RECORDED INFORMATION Block Start

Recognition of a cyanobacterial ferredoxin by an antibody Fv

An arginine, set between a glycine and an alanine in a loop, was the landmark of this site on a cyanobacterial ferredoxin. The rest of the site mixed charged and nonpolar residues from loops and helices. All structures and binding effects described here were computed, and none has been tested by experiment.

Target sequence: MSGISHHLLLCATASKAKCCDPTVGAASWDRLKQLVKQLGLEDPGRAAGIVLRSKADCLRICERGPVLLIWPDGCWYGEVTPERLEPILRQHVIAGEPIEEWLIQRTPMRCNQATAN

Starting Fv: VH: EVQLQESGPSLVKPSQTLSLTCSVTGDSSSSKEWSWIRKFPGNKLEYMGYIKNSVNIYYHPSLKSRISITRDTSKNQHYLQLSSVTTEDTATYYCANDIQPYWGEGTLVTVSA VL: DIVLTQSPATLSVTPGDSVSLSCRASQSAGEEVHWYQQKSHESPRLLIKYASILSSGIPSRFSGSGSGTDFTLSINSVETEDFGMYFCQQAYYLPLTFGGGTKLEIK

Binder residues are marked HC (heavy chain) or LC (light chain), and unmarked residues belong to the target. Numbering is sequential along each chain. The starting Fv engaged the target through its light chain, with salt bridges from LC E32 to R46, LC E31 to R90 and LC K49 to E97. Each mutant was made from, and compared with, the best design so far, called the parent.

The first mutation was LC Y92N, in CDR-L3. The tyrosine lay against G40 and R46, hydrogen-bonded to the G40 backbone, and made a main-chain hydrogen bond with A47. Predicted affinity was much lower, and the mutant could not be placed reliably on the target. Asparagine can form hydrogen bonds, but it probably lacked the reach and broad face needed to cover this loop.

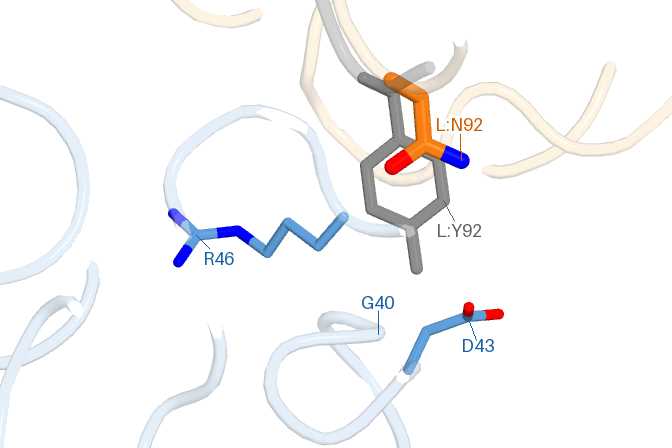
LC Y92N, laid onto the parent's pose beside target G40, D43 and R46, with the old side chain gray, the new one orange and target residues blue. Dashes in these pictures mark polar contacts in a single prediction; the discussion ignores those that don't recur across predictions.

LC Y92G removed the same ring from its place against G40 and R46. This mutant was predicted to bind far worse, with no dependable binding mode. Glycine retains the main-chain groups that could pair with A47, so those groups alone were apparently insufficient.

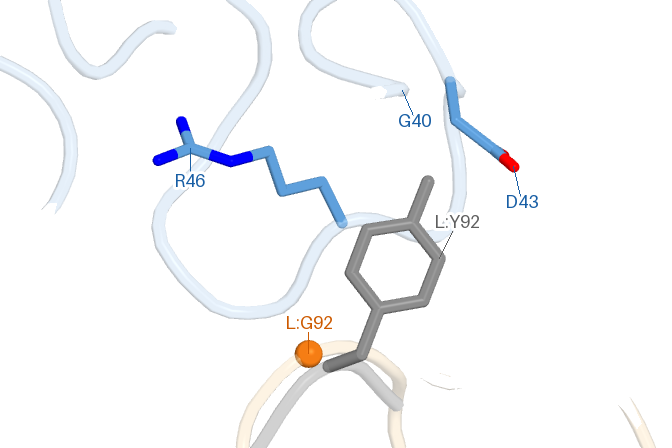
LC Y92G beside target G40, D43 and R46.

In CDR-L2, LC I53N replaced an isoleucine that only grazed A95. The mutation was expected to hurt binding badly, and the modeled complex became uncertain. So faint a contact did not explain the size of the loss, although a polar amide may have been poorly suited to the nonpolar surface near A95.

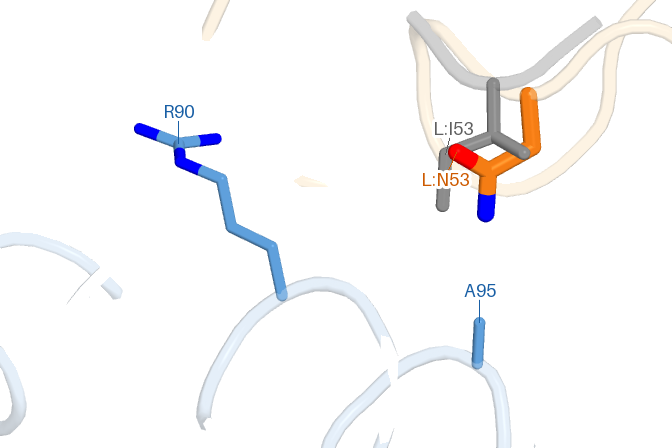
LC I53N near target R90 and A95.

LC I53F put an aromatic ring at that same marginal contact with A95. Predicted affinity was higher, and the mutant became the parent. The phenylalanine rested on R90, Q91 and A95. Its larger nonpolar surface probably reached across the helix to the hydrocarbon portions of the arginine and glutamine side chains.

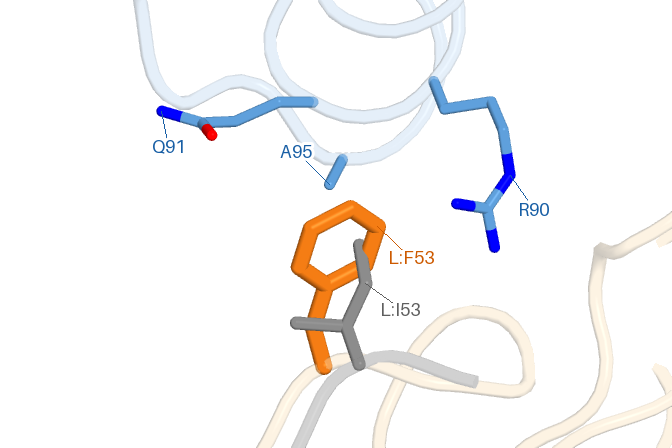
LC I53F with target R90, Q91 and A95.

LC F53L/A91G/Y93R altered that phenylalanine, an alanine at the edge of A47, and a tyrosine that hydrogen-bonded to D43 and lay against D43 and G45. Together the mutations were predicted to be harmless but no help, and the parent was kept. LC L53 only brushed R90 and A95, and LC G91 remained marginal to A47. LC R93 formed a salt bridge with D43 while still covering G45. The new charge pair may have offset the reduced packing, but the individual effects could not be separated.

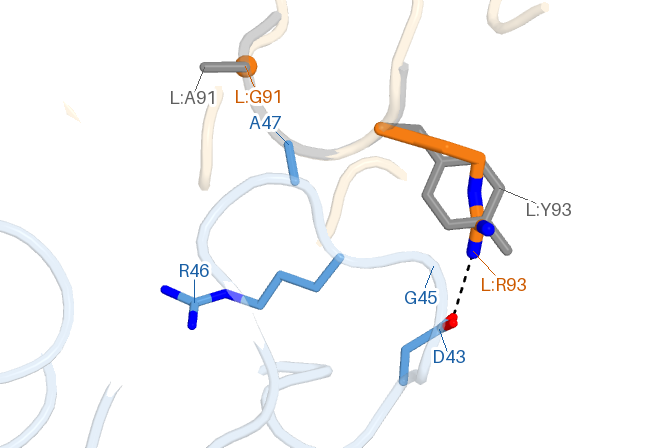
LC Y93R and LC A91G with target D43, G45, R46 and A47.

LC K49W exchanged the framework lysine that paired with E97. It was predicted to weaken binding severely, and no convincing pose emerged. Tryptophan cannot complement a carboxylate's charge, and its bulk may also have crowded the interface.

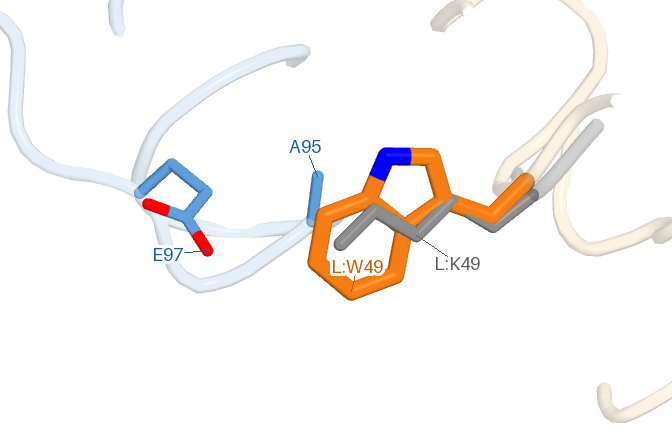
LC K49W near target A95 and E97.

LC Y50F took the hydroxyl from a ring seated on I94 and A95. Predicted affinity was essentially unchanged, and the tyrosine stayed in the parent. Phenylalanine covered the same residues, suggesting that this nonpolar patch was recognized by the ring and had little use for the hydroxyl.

RECORDED INFORMATION Block End

> _WORK INSTRUCTIONS_
Quote, exactly and only, the lines from the first line of the data above through the line containing "LC Y92N, laid". The pictures do not belong in it.

> _EXPECTED OUTPUT_
Recognition of a cyanobacterial ferredoxin by an antibody Fv

An arginine, set between a glycine and an alanine in a loop, was the landmark of this site on a cyanobacterial ferredoxin. The rest of the site mixed charged and nonpolar residues from loops and helices. All structures and binding effects described here were computed, and none has been tested by experiment.

Target sequence: MSGISHHLLLCATASKAKCCDPTVGAASWDRLKQLVKQLGLEDPGRAAGIVLRSKADCLRICERGPVLLIWPDGCWYGEVTPERLEPILRQHVIAGEPIEEWLIQRTPMRCNQATAN

Starting Fv: VH: EVQLQESGPSLVKPSQTLSLTCSVTGDSSSSKEWSWIRKFPGNKLEYMGYIKNSVNIYYHPSLKSRISITRDTSKNQHYLQLSSVTTEDTATYYCANDIQPYWGEGTLVTVSA VL: DIVLTQSPATLSVTPGDSVSLSCRASQSAGEEVHWYQQKSHESPRLLIKYASILSSGIPSRFSGSGSGTDFTLSINSVETEDFGMYFCQQAYYLPLTFGGGTKLEIK

Binder residues are marked HC (heavy chain) or LC (light chain), and unmarked residues belong to the target. Numbering is sequential along each chain. The starting Fv engaged the target through its light chain, with salt bridges from LC E32 to R46, LC E31 to R90 and LC K49 to E97. Each mutant was made from, and compared with, the best design so far, called the parent.

The first mutation was LC Y92N, in CDR-L3. The tyrosine lay against G40 and R46, hydrogen-bonded to the G40 backbone, and made a main-chain hydrogen bond with A47. Predicted affinity was much lower, and the mutant could not be placed reliably on the target. Asparagine can form hydrogen bonds, but it probably lacked the reach and broad face needed to cover this loop.

LC Y92N, laid onto the parent's pose beside target G40, D43 and R46, with the old side chain gray, the new one orange and target residues blue. Dashes in these pictures mark polar contacts in a single prediction; the discussion ignores those that don't recur across predictions.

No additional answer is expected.